→ Assignment: Return the data below exactly, stopping after the line with "Predicted starting complex, target".

[Dataset records]
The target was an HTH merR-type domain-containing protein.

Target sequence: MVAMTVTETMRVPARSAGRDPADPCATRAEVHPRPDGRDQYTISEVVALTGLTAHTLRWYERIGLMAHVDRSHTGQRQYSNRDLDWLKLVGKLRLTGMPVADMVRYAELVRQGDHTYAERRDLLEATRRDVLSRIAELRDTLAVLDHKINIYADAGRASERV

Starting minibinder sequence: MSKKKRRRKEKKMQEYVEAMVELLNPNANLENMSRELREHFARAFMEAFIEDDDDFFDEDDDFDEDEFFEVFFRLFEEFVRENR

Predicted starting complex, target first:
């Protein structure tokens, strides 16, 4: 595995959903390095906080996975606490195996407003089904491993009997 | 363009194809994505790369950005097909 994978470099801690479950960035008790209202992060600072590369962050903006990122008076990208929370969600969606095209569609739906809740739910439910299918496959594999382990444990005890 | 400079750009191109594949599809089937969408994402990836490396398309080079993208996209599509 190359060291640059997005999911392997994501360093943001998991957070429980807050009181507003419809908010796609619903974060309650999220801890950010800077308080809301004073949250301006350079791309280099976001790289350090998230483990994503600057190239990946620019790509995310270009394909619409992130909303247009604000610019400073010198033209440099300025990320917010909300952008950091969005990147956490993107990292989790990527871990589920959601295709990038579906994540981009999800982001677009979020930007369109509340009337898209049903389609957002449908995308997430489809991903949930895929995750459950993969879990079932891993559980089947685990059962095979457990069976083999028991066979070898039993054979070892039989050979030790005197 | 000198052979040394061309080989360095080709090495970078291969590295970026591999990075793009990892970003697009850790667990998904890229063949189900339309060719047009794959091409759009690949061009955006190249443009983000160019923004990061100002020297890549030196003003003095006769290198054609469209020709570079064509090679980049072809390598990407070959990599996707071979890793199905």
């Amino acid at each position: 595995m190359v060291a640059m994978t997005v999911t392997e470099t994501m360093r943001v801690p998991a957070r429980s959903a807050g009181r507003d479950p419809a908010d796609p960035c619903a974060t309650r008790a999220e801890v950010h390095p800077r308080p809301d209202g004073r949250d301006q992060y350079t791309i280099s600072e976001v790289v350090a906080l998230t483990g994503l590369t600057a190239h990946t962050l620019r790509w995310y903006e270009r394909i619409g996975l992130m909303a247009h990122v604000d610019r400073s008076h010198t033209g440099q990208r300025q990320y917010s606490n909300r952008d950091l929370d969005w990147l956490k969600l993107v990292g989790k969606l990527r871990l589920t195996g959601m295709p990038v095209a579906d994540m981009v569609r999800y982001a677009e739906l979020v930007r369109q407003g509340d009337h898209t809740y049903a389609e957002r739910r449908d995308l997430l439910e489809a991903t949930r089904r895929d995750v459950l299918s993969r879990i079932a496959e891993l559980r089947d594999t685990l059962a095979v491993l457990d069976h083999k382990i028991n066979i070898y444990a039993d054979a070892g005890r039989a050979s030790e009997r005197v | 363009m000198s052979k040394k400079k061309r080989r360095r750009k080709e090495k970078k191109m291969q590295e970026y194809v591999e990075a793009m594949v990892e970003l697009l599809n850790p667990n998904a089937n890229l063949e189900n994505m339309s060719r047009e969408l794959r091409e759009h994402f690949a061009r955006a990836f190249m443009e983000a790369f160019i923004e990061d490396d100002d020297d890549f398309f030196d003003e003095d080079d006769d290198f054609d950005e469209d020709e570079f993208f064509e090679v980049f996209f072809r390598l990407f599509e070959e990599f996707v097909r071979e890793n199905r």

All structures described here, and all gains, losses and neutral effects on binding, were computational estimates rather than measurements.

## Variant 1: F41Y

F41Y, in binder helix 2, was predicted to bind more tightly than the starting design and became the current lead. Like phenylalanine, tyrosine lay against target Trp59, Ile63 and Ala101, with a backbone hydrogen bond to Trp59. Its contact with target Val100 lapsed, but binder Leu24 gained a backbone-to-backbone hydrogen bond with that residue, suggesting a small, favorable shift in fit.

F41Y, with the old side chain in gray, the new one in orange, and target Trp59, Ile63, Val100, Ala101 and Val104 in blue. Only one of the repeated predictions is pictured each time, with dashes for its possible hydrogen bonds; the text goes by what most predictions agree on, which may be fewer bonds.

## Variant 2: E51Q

→ Solution to this problem:
The target was an HTH merR-type domain-containing protein.

Target sequence: MVAMTVTETMRVPARSAGRDPADPCATRAEVHPRPDGRDQYTISEVVALTGLTAHTLRWYERIGLMAHVDRSHTGQRQYSNRDLDWLKLVGKLRLTGMPVADMVRYAELVRQGDHTYAERRDLLEATRRDVLSRIAELRDTLAVLDHKINIYADAGRASERV

Starting minibinder sequence: MSKKKRRRKEKKMQEYVEAMVELLNPNANLENMSRELREHFARAFMEAFIEDDDDFFDEDDDFDEDEFFEVFFRLFEEFVRENR

Predicted starting complex, target first:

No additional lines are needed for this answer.